The current economic climate has led many large companies to reorganize their workforce. For companies who contract with RPO firms, the nature of the relationship and expectations may shift more to include filling out-of-scope positions. When there is a large and complex RPO deal, beware of situations where there are divergent types of positions thrown in the mix.
For example, a large insurance company may need to fill hundreds of administrative and customer service positions. At the same time, it may have a few actuary positions open. To save cost, these positions are included in the RPO contract. This creates a potential dilemma for the RPO firm if it is unable to fill these few specialized positions.
“It is entirely possible for an RPO provider to perform in an excellent manner on 99 percent of the positions. At the same time, if it does not perform well on one percent of the out-of-scope positions, the entire working relationship could be at risk,” stated Patrick Beharelle, COO of Seaton Corp, whose subsidiary PeopleScout is a provider of RPO in the domestic market.
One option is for the RPO firm to subcontract to a recruitment agency and build that cost into the pricing structure of their contract with the buyer. This arrangement allows the RPO firm to retain full responsibility for the recruitment function, and the company benefits by putting the risk on the provider. If you are a provider, you want to be sensible about what positions you agree to take on. As a buyer, you want to be shrewd about what positions you include in the contract. If there are difficult positions, a buyer wants insurance that positions will be filled.
This may require the RPO provider to use a third-party agency to fill the positions. For the buyer wanting to remove the recruitment agency position, this is very advantageous. Rather than pay a $25,000 fee, it might pay just $1,000 under the terms of the RPO contract. The buyer is motivated to move as many positions as possible to the RPO firm, which may be required to pay a search firm if it fails to present any qualified candidates within 30 days of the requisition. Therefore, the RPO firm may need to build that cost into its pricing.
If this type of subcontracting is only required on an infrequent basis, it is still cost-effective for both parties. However, if the frequency of these situations increases dramatically, it could disrupt the providers’ original financial model. At the same time, if the buyer continues to require the provider to recruit for more specialized positions outside the scope of the RPO contract, it could potentially undermine the original concept of the RPO.

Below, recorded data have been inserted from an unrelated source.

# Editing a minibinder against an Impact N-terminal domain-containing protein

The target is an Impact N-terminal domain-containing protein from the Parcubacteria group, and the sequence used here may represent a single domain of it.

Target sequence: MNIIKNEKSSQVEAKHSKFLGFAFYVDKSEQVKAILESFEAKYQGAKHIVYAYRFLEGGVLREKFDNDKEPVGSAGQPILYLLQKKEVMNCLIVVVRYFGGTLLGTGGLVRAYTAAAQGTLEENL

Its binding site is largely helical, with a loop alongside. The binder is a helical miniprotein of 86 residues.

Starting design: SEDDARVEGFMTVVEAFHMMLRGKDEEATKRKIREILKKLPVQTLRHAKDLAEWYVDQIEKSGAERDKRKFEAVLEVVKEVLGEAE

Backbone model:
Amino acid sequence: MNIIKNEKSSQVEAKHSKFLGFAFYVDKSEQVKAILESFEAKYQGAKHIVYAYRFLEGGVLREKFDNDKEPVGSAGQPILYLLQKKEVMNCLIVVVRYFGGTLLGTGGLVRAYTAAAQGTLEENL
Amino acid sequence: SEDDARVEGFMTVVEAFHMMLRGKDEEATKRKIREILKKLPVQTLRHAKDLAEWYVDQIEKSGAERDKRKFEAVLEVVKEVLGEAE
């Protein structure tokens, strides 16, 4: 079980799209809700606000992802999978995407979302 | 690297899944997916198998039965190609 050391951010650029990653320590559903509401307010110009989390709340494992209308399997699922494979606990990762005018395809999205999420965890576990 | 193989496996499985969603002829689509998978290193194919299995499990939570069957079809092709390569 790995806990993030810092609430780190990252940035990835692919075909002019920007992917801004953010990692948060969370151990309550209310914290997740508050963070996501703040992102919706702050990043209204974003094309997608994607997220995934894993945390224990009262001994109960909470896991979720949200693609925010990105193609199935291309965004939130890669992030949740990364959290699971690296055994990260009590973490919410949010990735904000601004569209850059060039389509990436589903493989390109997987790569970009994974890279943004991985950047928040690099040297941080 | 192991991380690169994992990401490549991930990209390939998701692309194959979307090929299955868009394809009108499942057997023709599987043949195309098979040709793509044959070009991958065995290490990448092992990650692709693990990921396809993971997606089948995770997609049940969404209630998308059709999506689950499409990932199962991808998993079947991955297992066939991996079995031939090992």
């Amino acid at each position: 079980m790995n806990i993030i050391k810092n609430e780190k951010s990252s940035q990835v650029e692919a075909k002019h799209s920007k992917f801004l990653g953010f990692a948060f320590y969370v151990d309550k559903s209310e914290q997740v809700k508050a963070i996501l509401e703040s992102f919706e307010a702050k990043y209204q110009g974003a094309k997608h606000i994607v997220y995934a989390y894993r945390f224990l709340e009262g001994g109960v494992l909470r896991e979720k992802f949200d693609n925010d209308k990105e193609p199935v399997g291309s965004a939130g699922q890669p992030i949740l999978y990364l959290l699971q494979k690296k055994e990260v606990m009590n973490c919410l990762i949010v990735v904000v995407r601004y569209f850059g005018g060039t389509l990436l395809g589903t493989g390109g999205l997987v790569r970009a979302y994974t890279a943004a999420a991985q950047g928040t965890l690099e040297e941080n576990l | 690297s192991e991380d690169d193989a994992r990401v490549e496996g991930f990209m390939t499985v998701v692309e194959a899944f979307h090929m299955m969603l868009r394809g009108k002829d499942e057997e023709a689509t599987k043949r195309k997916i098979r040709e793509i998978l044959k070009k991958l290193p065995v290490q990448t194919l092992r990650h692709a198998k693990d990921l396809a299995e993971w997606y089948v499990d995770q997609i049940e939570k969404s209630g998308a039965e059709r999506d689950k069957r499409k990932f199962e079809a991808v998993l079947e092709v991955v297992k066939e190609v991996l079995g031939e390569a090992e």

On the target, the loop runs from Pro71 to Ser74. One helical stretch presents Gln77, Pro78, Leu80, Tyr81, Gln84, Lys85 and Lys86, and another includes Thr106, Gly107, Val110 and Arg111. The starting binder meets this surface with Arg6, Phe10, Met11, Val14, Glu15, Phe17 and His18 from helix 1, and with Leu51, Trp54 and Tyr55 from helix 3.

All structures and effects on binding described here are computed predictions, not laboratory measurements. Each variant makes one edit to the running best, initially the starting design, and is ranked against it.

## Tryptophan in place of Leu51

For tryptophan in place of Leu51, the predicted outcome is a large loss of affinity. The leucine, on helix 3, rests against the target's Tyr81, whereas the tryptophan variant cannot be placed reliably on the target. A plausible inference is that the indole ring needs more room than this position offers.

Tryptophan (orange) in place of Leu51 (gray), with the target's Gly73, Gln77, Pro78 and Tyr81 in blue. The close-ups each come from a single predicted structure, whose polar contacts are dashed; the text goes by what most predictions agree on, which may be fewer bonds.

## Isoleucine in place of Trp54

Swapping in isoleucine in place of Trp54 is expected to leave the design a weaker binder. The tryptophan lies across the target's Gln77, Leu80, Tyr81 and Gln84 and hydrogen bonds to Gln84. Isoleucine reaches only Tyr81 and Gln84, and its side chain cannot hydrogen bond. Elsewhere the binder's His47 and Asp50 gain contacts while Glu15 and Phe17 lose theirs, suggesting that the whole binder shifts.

One alternative solution is for the RPO firm to maintain a streamlined contract and recommend that the company go with an in-house model or work with a search firm for the more specialized positions. The RPO provider may still provide technology and process for the internal recruitment team, but not end-to-end recruiting.
In a market where there are fewer new outsourced recruitment opportunities and where firms are focused more on taking incumbents away from each other, the RPO provider may be inclined to commit to recruiting more specialized positions. However, RPO can only succeed in the context of a well-defined strategy. The buyer and provider must agree on realistic parameters in terms of positions included in the contract and must continue to monitor progress to assure desired results on both ends.